In the not-so-distant future

Medium term, I think we should look into refactoring the code for the domain_decomposition(...) calls. I really don't like these if tests with each clause being 10 lines of arguments.

Maybe we can do some smart packing of the arguments beforehand, since the only thing that the domain decomposition actually cares about is the positions and the molecules arrays. Anything else is just passed as an *args bundle and funneled through layout.exchange to pass them to the correct MPI rank.

I'm not entirely sure, but I think we can do something like the following without making any copies of any actual data:

args = [None for _ in range(12)]
args[:10] = [
    positions, molecules, pm, velocities, indices, bond_forces,
    angle_forces, field_forces, names, types,
]
if charges_flag:
    args[10] = charges
if mass_flag:
    args[11] = masses

args = tuple(args[:10 + int(charges_flag) + int(mass_flag)])
dd = domain_decomposition(
    *args, 
    molecules=molecules if molecules_flag else None,
    bonds=bonds if molecules_flag else None,
    verbose=args.verbose,
    comm=comm,
)
(...) = dd

This would make adding a new conditional array to domain decomposition a matter of adding just the if whatever_flag: args[-1] = whatever instead of literally adding 2ⁿ if test clauses, each being more than 10 lines of code.

[xinmeng2020]

When declare a preset args,

• the args should exclude some items e.g., positions, pm, molecules? (consider keep the domain_decomposition function )@mortele
• should be careful about the order.
  Funny note, in the domain_decomposition(), the order is molecules --> bonds
  whereas, in the return of domain_decomposition() and (...) = dd, the order is reversed

[mortele]

Yea, the positions, pm, bonds, and molecules arguments are special and need to be provided in the correct order. bonds and molecules are keyword arguments on the way in, and on the way out they are provided as the penultimate and the last return objects, respectively. Any order is fine for the rest of the input, as long as the output uses the same order as the call to domain_decomposition, i.e.

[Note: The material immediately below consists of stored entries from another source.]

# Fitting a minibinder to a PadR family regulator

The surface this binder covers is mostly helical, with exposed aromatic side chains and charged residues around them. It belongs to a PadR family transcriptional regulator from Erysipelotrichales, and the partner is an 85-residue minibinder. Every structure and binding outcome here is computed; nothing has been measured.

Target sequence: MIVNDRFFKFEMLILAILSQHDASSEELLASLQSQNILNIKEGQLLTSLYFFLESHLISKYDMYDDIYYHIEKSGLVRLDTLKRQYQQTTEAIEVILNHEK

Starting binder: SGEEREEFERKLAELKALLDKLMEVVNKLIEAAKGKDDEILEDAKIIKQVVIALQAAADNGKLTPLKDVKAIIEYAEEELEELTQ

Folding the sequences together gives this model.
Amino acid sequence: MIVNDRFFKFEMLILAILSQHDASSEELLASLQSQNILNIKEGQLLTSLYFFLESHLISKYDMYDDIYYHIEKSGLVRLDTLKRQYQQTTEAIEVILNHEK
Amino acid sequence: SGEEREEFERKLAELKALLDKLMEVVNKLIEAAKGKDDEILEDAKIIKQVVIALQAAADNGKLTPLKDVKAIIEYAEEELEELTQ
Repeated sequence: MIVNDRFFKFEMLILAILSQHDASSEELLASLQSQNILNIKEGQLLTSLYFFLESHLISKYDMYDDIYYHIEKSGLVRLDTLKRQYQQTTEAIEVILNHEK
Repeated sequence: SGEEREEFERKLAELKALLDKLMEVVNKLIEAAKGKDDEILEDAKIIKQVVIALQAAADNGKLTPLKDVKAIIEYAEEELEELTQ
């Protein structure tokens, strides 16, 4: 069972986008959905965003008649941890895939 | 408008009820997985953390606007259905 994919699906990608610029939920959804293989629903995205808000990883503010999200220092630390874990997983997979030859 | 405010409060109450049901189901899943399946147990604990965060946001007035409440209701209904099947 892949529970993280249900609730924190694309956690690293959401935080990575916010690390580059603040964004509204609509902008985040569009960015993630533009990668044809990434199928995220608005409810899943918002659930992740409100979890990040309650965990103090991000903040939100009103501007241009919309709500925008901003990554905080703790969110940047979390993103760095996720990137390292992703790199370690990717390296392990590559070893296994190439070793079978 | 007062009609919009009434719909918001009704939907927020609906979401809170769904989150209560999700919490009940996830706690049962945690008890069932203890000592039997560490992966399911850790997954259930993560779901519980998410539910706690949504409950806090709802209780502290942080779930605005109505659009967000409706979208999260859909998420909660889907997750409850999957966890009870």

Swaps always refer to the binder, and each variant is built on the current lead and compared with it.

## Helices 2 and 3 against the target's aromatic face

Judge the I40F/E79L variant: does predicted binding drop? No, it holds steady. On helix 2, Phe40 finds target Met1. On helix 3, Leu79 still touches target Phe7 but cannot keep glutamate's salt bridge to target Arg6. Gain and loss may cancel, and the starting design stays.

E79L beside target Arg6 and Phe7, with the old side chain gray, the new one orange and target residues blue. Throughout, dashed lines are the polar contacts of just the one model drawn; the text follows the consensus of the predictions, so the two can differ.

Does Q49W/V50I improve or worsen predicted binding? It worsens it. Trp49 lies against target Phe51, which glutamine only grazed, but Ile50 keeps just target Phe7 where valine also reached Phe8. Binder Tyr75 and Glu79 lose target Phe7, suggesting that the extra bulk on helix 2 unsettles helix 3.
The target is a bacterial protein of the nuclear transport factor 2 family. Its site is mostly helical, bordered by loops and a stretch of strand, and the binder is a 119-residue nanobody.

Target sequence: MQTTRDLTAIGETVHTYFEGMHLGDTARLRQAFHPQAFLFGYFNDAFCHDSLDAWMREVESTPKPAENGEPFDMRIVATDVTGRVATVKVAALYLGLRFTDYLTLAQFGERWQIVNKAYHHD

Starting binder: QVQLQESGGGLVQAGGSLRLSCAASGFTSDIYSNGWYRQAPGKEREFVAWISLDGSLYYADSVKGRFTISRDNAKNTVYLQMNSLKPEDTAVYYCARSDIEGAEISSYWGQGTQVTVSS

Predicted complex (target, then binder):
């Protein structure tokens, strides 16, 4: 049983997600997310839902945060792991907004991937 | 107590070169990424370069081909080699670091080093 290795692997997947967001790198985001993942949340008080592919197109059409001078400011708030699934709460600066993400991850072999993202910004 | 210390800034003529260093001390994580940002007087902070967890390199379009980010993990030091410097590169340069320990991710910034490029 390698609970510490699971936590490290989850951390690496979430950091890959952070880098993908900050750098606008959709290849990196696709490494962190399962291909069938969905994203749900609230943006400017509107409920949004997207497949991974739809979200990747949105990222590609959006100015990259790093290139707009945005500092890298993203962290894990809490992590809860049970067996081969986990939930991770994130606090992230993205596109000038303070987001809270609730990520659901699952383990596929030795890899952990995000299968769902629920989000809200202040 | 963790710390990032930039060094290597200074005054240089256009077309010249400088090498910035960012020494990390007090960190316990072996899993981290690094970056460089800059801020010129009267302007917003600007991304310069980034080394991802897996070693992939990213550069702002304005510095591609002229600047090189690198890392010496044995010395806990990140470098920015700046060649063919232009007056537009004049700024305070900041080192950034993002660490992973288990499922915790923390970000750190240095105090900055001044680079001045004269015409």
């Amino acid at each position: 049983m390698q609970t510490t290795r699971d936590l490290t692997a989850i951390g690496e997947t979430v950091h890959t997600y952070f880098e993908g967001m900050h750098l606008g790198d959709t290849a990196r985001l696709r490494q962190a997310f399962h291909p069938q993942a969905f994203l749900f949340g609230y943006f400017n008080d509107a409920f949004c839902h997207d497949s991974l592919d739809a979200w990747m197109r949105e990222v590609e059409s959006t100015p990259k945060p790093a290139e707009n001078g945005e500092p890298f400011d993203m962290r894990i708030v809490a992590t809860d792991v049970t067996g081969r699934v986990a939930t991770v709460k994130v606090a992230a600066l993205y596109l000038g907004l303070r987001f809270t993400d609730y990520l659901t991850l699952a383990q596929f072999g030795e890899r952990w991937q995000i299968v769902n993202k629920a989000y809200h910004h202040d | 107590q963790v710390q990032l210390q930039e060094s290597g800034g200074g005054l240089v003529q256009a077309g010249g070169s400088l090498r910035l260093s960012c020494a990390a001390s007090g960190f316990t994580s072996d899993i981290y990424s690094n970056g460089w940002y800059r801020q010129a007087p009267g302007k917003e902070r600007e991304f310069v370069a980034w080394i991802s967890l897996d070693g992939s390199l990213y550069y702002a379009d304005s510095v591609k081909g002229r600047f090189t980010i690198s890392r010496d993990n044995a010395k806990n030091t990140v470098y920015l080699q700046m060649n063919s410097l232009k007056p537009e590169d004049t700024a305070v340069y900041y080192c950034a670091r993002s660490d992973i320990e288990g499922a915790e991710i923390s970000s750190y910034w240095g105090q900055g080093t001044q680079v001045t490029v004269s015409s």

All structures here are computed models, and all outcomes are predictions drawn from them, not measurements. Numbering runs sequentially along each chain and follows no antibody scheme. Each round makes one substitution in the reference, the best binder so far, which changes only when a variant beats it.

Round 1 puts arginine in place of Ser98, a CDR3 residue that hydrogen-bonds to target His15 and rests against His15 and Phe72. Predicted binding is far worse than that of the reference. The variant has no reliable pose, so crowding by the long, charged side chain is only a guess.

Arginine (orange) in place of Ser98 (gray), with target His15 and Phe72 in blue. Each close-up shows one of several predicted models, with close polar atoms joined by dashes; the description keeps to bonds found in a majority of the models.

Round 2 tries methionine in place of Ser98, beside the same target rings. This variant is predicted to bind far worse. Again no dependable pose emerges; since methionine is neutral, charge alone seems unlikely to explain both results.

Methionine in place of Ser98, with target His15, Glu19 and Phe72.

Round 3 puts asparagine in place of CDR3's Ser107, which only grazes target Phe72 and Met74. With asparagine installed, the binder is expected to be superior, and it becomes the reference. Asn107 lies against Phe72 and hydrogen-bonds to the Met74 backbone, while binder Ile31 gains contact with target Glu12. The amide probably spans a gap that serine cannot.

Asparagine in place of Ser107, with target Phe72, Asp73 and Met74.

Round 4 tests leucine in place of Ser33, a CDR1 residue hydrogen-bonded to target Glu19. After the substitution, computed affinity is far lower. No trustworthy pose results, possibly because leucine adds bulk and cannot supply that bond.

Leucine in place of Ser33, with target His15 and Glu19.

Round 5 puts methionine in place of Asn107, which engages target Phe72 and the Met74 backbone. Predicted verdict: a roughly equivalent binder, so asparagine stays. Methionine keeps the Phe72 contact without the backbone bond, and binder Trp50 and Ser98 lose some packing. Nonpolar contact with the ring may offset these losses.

                dd = domain_decomposition(
                    positions,
                    pm,

                    you,                                        # <-- 
                    can,                                        # <--
                    put,                                        # <--
                    what,                                       # <--
                    ever,                                       # <--
                    here,                                       # <--

                    molecules=molecules if molecules_flag else None,
                    bonds=bonds if molecules_flag else None,
                    verbose=args.verbose,
                    comm=comm,
                )
                (
                    positions,
                    bonds,

                    you,                                        # <-- 
                    can,                                        # <--
                    put,                                        # <--
                    what,                                       # <--
                    ever,                                       # <--
                    here,                                       # <--

                    bonds,
                    molecules,
                ) = dd

[mortele]

This should be all taken care of now.